The problem with eggs, as recent headlines have shown, is not scarcity. It is that those producing them are being squeezed to keep them affordable.


Farmers face feed prices that have risen by over 50% in recent years. Energy bills are up around 40%, and did you know that bird flu remains a constant risk? In January 2026, Scotland's largest egg supplier, Glenrath Farms, which produces more than a million eggs a day, was hit by a second bird flu outbreak. The farm had to cull 200,000 birds. Weeks later, a third outbreak struck the same site. But the price farmers are paid has not kept up.


When shop prices for eggs rose by about 45p per dozen, farmers received only 5p to 10p of that increase.

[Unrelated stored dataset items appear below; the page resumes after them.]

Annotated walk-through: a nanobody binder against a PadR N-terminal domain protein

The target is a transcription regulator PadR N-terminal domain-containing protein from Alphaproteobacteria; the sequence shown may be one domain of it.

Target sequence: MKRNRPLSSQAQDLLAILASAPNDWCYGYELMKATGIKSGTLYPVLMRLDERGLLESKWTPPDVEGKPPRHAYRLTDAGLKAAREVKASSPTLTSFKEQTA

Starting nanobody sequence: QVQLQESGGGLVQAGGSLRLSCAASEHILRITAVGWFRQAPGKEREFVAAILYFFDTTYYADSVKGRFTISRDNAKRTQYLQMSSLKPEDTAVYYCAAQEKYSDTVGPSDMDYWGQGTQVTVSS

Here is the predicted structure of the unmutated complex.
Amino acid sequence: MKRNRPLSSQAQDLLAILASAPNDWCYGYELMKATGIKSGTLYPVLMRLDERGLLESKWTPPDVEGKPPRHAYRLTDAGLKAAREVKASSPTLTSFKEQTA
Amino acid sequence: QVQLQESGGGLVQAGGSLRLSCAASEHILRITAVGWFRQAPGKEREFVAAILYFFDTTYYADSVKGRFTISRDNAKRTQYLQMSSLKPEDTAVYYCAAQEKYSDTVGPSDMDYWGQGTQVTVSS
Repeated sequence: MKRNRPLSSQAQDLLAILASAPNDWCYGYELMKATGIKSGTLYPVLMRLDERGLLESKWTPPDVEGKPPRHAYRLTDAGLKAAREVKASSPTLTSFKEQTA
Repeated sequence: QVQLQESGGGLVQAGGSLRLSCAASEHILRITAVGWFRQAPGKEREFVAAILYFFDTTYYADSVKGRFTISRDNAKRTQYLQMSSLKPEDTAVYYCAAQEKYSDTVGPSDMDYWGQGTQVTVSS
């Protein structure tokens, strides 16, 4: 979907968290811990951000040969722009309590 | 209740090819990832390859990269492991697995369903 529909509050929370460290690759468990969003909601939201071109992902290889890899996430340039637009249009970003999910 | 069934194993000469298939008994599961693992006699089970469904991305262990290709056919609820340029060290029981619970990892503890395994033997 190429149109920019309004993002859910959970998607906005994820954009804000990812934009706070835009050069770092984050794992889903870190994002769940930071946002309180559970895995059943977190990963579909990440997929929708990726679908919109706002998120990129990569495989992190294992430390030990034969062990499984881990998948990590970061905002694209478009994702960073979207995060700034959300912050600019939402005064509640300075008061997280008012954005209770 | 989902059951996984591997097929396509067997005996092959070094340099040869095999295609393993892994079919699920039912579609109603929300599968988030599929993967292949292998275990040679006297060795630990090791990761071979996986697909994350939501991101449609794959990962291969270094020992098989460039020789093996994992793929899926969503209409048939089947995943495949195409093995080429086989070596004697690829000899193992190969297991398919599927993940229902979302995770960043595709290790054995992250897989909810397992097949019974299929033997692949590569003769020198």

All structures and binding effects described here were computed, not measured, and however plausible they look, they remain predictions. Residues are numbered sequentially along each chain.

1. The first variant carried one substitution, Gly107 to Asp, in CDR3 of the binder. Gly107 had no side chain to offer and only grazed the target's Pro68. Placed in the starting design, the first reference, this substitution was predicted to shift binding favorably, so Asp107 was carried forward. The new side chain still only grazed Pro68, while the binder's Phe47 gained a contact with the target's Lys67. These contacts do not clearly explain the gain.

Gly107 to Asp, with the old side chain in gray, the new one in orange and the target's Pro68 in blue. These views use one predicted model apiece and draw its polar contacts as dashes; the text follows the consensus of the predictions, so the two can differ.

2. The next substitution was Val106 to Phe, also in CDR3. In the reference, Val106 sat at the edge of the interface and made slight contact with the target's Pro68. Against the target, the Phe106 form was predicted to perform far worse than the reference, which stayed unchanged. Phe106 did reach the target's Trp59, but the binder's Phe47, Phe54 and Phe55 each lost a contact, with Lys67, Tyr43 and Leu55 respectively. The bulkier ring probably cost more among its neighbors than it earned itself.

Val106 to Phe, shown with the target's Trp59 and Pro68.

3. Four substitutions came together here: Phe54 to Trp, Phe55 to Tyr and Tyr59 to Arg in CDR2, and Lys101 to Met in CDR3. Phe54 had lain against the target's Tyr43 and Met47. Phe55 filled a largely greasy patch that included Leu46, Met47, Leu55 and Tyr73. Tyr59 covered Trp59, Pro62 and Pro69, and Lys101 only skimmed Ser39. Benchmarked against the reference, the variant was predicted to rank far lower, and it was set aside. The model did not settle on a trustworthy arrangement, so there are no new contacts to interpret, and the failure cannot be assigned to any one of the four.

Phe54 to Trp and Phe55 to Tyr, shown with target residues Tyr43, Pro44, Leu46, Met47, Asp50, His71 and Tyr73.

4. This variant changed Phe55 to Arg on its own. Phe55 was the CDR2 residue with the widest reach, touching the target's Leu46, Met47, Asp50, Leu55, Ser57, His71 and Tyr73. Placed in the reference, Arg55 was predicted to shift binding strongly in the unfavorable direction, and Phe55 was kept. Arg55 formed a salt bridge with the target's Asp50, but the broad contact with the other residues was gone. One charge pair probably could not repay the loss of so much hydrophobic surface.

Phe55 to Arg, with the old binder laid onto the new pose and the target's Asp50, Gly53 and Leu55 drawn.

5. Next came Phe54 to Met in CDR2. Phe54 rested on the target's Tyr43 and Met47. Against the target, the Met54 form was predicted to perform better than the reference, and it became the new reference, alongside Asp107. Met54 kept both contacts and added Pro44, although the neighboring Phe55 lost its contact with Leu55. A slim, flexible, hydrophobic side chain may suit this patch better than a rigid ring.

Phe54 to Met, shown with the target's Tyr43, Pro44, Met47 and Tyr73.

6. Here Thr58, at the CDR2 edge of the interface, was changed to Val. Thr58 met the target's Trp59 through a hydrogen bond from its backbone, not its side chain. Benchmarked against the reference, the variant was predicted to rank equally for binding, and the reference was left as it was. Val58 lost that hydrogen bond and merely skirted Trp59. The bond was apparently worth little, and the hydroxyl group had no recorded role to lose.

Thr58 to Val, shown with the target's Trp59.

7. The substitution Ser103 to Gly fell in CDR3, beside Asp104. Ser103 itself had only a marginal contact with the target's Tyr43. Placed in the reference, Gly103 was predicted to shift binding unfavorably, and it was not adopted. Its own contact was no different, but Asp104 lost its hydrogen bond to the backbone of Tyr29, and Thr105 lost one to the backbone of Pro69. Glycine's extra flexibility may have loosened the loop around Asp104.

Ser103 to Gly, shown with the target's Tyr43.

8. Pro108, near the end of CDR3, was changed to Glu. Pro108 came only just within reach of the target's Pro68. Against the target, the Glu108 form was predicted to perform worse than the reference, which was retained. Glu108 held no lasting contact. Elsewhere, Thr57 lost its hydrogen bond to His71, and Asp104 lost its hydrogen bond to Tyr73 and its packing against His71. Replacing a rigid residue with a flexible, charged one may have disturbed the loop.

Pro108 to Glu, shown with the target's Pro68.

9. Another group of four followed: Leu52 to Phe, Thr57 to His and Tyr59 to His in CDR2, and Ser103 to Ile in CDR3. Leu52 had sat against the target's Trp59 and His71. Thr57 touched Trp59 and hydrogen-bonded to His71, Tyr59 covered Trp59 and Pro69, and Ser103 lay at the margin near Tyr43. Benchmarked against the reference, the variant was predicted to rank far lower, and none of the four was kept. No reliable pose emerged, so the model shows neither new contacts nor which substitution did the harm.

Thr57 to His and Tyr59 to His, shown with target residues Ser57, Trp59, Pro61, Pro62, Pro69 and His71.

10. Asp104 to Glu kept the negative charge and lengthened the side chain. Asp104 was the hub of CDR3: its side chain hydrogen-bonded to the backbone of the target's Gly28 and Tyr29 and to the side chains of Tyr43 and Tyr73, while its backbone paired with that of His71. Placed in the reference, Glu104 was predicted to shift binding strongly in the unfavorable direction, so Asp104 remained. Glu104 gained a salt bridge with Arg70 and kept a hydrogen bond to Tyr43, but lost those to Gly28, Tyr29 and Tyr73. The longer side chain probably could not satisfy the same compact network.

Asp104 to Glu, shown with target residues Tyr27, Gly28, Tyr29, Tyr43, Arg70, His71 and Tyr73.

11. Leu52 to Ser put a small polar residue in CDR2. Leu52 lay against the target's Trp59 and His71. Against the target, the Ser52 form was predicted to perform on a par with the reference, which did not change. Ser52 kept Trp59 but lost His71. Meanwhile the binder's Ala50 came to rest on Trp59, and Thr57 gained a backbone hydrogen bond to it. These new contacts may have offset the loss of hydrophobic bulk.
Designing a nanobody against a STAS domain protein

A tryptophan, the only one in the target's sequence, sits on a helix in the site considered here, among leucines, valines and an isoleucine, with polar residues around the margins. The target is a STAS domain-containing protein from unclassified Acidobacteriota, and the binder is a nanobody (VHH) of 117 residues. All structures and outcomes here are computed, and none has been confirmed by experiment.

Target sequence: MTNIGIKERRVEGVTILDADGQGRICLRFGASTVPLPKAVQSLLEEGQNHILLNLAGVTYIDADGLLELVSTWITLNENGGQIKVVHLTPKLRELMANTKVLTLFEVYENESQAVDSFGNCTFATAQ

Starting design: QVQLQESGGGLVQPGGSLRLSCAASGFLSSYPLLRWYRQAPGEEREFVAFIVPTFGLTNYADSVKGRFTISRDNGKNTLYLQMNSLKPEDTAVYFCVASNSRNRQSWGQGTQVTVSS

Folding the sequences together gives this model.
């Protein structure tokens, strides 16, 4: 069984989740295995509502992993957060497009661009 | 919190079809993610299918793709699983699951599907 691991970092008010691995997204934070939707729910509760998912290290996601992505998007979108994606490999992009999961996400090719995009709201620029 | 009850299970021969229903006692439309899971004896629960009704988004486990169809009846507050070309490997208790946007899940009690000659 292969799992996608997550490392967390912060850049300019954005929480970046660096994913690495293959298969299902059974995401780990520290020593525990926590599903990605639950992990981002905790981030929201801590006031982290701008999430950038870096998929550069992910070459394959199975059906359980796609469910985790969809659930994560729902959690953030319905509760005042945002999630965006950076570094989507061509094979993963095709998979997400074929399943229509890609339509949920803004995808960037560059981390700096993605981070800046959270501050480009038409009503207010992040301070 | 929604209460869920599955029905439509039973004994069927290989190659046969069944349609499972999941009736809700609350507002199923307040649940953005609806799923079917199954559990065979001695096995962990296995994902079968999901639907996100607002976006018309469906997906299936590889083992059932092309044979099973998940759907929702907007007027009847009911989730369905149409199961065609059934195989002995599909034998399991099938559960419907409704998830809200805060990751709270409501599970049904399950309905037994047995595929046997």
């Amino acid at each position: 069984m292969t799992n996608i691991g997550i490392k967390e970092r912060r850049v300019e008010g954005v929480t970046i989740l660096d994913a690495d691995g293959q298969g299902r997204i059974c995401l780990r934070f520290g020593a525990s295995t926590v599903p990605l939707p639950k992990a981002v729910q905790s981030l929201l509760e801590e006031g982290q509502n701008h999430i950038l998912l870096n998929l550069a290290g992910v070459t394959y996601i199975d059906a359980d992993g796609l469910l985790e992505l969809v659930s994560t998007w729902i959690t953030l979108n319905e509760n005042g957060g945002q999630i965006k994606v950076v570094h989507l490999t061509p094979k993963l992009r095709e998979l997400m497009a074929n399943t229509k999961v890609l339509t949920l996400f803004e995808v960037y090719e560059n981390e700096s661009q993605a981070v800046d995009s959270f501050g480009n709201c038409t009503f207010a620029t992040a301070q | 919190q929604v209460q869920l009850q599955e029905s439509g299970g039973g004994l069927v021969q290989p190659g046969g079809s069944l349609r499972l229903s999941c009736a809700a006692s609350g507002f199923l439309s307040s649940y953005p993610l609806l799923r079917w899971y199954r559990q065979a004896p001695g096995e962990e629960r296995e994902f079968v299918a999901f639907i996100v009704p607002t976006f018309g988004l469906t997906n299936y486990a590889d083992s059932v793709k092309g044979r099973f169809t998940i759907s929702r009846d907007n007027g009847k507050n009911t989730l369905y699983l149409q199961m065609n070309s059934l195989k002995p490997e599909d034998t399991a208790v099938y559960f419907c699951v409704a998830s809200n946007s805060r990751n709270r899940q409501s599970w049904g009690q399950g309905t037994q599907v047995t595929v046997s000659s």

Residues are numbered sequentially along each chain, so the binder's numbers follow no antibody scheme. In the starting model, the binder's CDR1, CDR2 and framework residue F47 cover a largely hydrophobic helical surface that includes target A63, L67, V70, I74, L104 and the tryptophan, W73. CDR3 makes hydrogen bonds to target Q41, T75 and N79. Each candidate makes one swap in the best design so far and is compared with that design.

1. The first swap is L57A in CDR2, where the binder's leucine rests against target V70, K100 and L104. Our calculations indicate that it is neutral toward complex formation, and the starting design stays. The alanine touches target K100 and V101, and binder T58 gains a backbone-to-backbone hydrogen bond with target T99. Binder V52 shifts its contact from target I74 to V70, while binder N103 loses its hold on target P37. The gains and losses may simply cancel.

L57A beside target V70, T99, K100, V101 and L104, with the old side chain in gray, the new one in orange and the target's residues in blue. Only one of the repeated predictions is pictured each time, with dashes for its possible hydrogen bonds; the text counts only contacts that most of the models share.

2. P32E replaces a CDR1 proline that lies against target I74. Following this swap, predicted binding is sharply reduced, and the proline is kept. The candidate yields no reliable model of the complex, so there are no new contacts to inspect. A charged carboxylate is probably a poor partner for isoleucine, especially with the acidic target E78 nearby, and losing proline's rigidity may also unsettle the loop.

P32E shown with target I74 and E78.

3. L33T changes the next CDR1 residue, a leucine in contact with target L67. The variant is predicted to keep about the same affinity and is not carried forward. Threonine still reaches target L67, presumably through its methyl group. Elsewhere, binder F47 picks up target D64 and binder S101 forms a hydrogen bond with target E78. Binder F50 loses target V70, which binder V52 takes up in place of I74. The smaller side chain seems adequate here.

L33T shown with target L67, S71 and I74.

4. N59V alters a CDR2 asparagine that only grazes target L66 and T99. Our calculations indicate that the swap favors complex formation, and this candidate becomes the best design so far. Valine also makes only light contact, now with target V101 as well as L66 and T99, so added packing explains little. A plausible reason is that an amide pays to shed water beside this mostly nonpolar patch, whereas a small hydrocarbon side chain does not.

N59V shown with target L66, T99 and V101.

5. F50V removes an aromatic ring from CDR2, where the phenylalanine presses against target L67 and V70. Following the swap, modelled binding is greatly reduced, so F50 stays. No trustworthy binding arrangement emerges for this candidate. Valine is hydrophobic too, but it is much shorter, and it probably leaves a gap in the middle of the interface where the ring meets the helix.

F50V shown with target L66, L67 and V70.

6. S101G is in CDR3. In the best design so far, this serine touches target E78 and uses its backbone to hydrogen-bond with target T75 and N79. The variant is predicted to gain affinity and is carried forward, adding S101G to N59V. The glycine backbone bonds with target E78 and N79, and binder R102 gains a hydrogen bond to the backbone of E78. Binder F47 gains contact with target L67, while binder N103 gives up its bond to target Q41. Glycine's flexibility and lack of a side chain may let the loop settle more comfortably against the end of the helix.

Shoppers see stability on the shelf while farmers carry the pressure.


This gap between what it costs to produce eggs and what we are willing to pay is where the real issue is. We say we want free-range eggs and we want British produce. Independent data shows typical free-range farms losing more than £300,000 per flock.


The British Free Range Egg Producers Association has warned that more than 70% of producers would leave egg production within a year if prices do not rise. Farmers are calling for at least 40p per dozen to keep the sector viable.


If farmers are driven out of business, supply falls, prices rise, an d imports fill the void. But imported food comes at a cost, for once production is outsourced, so too is our control. Welfare, sustainability and fairness become are no longer guarantees.


The point is about fairness by making sure the cost of doing things properly is not pushed onto the people with the least room to absorb it — the producers.


The egg is a simple food, and perhaps that is why its lesson is so easy to miss. We often

notice value only when it disappears.